Но почему все же так ярко вспыхивает душа, когда сквозь странную, обморочную тишину вдруг доносится восхитительный, озорной смех Фаона? И почему в комнате внезапно делается так тихо, если Дидамия все время открывает рот и, по всей видимости, о чем-то увлеченно рассказывает слушателям?

Твой звучащий нежно
Слушает голос.
И прелестный смех…[11]

Сапфо постаралась запомнить эти строчки родившегося стиха и даже слегка потрясла головой, чтобы избавиться от наваждения, а потом, положив себе в рот несколько кислых гранатовых зерен, начала вслушиваться во всеобщую беседу.

Ну, конечно, Дидамия как раз рассказывала про то, что совсем скоро Фаон отправится в Афины, и рассуждала вслух, кого из учителей лучше всего там сразу же разыскать, — недаром у мальчишки так нетерпеливо загорелись глаза.

— О, Фаон! Зачем тебе ехать в какие-то Афины? — неожиданно перебил женщину на полуслове Алкей. — Если тебе надоело жить в здешней глуши, ты вполне можешь поселиться в Митилене, в моем просторном доме. Тебя привлекает жизнь в столице? О, пожалуйста, ты насладишься ею в полной мере! Я знаю, что говорю: только у нас можно встретить гетер, у которых в серьги вставлены такие огромные жемчужины, что бедняжкам приходится склонять до земли головы, а голые лодыжки обвиты длинными змеями из светлого металла. Но если тебе, мой послушный дружочек, непременно хочется учиться, я сам найду тебе лучших учителей на Лесбосе. Стоит ли напрасно утомлять себя долгой дорогой, а главное — изнурять чужбиной? Поверь мне: уж я-то хорошо знаю, как тускло светит самое яркое солнце над головой, если твои ноги стоят на чужой, не родной земле.

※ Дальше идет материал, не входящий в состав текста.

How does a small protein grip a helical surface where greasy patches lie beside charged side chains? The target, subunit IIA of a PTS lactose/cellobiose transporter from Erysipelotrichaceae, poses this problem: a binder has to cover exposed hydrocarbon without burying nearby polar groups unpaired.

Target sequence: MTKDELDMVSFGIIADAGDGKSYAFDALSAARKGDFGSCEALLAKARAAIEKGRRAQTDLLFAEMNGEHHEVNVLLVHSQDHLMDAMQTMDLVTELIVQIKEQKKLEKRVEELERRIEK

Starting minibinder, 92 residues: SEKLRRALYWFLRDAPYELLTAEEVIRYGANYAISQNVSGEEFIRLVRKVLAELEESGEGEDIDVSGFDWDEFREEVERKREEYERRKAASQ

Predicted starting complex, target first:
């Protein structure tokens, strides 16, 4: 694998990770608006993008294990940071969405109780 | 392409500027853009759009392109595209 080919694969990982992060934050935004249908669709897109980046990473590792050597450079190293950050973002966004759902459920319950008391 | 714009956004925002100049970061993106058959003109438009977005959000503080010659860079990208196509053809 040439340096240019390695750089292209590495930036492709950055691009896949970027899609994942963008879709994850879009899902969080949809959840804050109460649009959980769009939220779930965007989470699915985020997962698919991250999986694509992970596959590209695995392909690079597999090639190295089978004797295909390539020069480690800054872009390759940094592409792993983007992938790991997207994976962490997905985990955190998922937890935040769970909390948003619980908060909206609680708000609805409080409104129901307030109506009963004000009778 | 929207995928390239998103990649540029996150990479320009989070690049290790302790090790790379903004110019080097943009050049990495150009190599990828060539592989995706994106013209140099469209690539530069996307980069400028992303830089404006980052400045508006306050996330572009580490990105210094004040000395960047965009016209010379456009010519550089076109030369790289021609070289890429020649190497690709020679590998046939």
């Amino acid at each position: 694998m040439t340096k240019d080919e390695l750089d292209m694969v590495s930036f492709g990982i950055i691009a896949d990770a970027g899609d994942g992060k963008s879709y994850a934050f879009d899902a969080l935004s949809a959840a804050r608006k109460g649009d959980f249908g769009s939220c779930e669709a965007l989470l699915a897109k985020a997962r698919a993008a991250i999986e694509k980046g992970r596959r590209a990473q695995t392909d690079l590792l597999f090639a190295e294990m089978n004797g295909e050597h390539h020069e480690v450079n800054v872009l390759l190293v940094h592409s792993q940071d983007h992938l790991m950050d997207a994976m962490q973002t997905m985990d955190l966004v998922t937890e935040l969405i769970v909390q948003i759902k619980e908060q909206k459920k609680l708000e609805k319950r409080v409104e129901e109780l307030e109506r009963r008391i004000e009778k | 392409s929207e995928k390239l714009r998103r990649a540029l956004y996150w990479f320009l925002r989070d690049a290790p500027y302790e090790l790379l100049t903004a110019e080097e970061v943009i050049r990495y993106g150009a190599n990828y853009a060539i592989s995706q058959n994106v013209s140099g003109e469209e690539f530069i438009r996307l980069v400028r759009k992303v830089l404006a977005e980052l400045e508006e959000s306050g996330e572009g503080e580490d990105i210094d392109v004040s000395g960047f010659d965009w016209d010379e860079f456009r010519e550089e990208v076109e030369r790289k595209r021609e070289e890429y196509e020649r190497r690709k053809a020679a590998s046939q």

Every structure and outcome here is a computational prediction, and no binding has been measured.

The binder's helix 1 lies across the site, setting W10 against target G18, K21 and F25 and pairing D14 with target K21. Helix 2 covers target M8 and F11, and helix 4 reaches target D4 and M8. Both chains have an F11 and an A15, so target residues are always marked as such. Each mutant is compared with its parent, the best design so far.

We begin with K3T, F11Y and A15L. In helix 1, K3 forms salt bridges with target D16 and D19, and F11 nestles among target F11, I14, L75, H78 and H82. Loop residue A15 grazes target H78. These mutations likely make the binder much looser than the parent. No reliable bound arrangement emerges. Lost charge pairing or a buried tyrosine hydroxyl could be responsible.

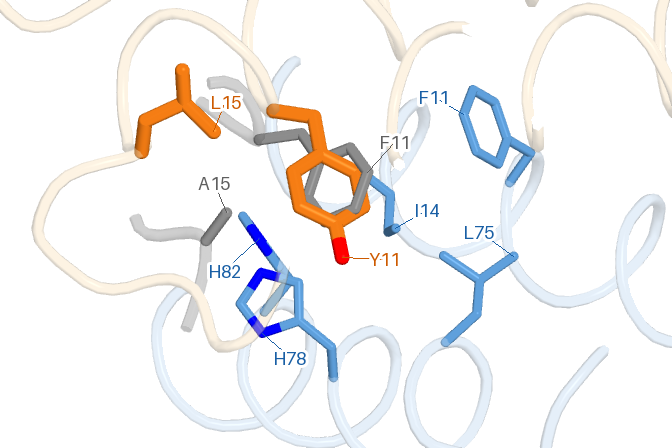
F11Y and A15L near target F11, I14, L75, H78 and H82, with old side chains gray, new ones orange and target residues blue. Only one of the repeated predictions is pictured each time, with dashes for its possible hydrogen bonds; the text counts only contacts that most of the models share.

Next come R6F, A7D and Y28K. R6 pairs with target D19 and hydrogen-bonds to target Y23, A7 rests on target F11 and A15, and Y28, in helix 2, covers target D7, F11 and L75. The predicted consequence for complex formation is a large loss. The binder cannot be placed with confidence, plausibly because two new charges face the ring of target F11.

— Нет, если есть такая возможность, нужно ехать в Афины, — упрямо повторила Дидамия. — Именно там в наше время начинается путь к настоящей науке и славе.

— Но… Наверное, в Митилене тоже было бы хорошо, — растерянно улыбнулся Фаон. — Не знаю. Ведь тогда я чаще мог бы видеться с Филистиной.

— С кем? — нахмурилась Сапфо.

— С Филистинушкой. — спокойно пояснил Фаон. — Она выучила меня чтению, пению и всему, что только умела она сама. После моей доброй «Эвриклеи» Филистина — единственная живая душа, даже мысль о расставании с которой уже доставляет мне сильную боль…

Сапфо слегка покраснела, как если бы подобными словами ей сейчас незаметно дали пощечину, и снова перевела глаза на блюдо с гранатовыми зернами, сиявшими на солнце, как драгоценные рубины.

Почему-то в присутствии Фаона все вокруг, даже самые простые предметы, обретали способность странным образом преображаться и на глазах становиться волнующе красивыми.